The remaining bottom-10 clubs posted revenue declines of varying degrees. Most of these clubs posted similar 2019 win-loss results compared with 2018, which were reflected in comparable revenue results. In contrast, the Melbourne Demons spectacular fall in 2019 showed in the club’s 2018-19 revenue result. The Demons disappointed members and fans by posting a familiarly dismal season following a long-awaited resurgence in 2018. However, a notable portion of this revenue decline was from a one-off decision in 2017-18; a $7 million gain on the sale of the Leighoak Club as part of the club’s move away from gaming revenue. A similar story explains the Western Bulldogs’ revenue decline. The club reported an $18 million gain in 2017-18 due to the recognition of the transfer of land at the Whitten Oval from the Victorian Government. St Kilda’s revenue decline also resulted from one-off revenue gains in 2017-18, when the club sold gaming assets in line with the club’s strategic move away from pokies.

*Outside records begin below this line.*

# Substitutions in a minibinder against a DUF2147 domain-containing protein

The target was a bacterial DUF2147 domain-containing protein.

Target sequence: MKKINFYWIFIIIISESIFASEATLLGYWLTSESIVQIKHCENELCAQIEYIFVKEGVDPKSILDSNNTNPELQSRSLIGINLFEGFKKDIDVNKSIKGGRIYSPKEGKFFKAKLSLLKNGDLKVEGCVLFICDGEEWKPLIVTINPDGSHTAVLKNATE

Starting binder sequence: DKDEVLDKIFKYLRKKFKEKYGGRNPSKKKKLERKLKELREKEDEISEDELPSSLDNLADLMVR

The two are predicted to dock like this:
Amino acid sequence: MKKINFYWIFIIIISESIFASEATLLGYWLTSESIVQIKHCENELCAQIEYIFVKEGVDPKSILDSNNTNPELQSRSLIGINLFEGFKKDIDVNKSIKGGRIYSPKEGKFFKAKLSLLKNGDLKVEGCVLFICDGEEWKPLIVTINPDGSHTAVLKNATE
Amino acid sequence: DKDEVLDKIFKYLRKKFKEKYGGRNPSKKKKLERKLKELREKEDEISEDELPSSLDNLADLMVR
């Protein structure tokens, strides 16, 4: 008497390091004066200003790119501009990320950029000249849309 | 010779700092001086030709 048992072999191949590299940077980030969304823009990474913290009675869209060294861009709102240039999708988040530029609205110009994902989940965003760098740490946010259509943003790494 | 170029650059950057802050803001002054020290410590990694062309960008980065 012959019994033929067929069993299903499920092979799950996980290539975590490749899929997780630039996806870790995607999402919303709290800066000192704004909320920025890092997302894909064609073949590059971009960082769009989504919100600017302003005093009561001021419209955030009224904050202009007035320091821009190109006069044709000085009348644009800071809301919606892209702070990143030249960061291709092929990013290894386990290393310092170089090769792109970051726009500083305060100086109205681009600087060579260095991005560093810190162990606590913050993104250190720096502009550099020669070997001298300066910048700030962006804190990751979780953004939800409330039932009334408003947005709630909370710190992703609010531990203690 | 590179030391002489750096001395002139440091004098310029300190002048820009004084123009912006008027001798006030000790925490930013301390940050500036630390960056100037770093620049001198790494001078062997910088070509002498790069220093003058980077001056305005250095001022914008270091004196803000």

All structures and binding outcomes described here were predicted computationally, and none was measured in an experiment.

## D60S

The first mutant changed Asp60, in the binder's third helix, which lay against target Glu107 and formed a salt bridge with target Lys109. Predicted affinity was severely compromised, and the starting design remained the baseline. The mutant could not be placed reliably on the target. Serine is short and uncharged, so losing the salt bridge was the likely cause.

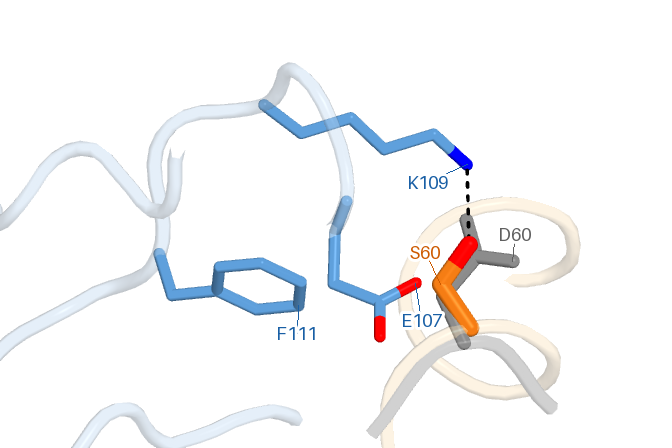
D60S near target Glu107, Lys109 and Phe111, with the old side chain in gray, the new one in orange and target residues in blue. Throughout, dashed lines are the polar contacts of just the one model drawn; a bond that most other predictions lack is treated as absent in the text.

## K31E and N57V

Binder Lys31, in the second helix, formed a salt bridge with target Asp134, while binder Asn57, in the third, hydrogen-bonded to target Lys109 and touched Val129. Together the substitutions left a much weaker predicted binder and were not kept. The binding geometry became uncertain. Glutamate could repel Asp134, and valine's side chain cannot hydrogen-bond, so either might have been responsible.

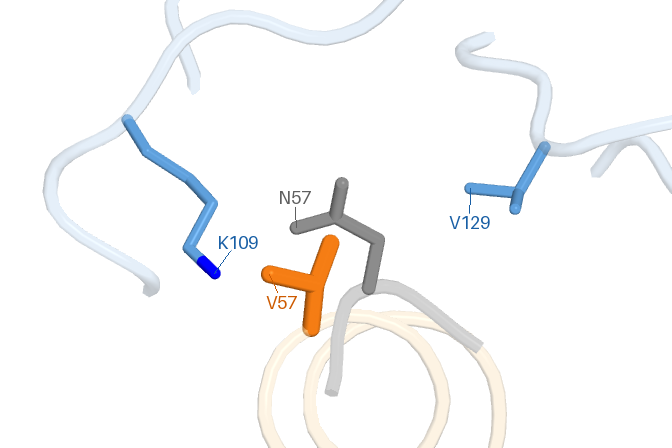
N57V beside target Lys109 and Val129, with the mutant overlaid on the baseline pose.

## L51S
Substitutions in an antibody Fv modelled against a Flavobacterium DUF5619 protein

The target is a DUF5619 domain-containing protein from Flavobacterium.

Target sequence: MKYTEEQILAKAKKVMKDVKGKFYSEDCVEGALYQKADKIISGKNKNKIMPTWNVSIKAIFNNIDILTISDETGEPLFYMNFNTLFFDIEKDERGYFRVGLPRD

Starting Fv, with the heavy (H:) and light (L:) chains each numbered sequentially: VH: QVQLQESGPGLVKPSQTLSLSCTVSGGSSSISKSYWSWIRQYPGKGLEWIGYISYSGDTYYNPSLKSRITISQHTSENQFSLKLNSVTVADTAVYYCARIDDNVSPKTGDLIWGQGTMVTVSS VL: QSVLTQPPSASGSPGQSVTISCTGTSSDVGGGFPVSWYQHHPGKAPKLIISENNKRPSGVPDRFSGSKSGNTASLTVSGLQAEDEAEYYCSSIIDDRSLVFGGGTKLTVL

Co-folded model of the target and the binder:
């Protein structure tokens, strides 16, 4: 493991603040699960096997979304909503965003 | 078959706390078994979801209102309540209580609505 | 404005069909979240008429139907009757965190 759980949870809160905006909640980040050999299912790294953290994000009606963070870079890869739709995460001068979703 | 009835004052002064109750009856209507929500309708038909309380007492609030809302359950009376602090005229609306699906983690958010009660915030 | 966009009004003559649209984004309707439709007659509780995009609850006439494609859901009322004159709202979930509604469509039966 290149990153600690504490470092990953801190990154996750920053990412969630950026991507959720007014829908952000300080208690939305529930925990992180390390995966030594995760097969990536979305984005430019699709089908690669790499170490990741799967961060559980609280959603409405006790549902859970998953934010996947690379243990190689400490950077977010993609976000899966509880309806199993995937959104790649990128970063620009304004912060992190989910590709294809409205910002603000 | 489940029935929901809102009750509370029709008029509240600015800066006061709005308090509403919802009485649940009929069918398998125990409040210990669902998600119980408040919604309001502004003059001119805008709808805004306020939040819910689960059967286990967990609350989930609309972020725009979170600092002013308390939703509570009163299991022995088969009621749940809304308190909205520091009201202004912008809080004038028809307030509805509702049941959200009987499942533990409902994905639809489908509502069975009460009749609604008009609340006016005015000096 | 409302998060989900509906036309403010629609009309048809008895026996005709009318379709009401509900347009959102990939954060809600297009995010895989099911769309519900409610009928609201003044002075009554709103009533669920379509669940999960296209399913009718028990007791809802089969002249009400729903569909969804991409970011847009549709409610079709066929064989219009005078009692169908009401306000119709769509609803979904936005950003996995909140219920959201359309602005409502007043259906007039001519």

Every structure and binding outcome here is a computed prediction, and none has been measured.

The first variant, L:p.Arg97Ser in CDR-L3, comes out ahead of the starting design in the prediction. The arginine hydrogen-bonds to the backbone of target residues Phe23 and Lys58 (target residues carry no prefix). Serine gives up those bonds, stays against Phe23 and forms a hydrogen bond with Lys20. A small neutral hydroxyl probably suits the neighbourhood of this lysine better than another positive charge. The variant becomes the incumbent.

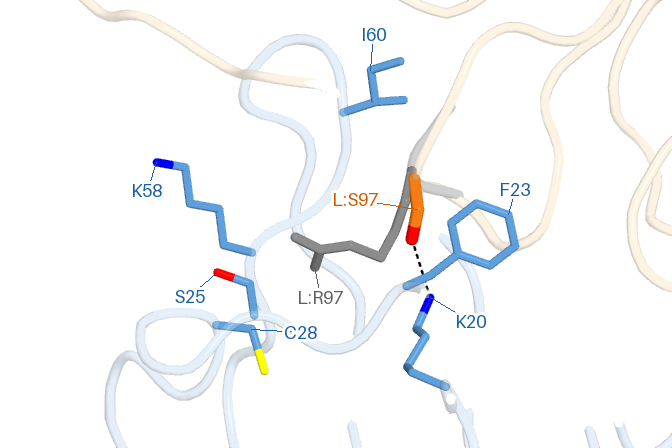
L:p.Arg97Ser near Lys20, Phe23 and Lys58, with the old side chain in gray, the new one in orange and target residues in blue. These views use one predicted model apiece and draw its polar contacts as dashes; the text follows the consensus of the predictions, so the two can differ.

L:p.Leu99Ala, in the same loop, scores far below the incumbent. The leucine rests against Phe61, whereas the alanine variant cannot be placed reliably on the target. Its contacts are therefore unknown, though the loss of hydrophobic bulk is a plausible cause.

Interestingly, a strong correlation continues to exist between financial ladder rankings and on-field success for AFL clubs. Of the bottom-10 revenue ladder teams, only two played finals in 2019; the GWS Giants and Western Bulldogs. Gaming income contributes to the discrepancies between the AFL’s haves and have-nots. Most of the league’s highest-earning clubs still earn significant pokies revenue. North Melbourne, Sydney, West Coast, Adelaide, Fremantle, Gold Coast and GWS do not currently hold pokies licences. In addition, Melbourne, Collingwood, Geelong and Western Bulldogs plan to exit the market at various points over the two years through 2022. AFL clubs that recognised hospitality and gaming revenue (including non-pokies income) rose by 1.5% in 2018-19, but many teams do not report this revenue source.
The broader picture
Combined, AFL club revenue increased slightly by 0.8% in 2018-19. However, this result masks an anomalously strong 2017-18 resulting from one-off revenue results, such as the gains of Melbourne and the Western Bulldogs. Also, many clubs’ transition away from gaming revenue has reduced one of four primary income pillars for AFL teams. Nevertheless, total match attendance grew by a modest 0.9% during the 2019 season. Strong competition from other sports and alternative forms of entertainment has been proving an ongoing challenge to the AFL, but one it has mostly overcome successfully. The AFL’s preliminary annual report states league revenue increased by 2.0% in 2018-19, a solid result considering the sluggish economic climate. The AFL is in a strong financial position, which is likely to aid leagues and clubs over what is expected to be a challenging 2020 as COVID-19 affects sporting codes around the globe.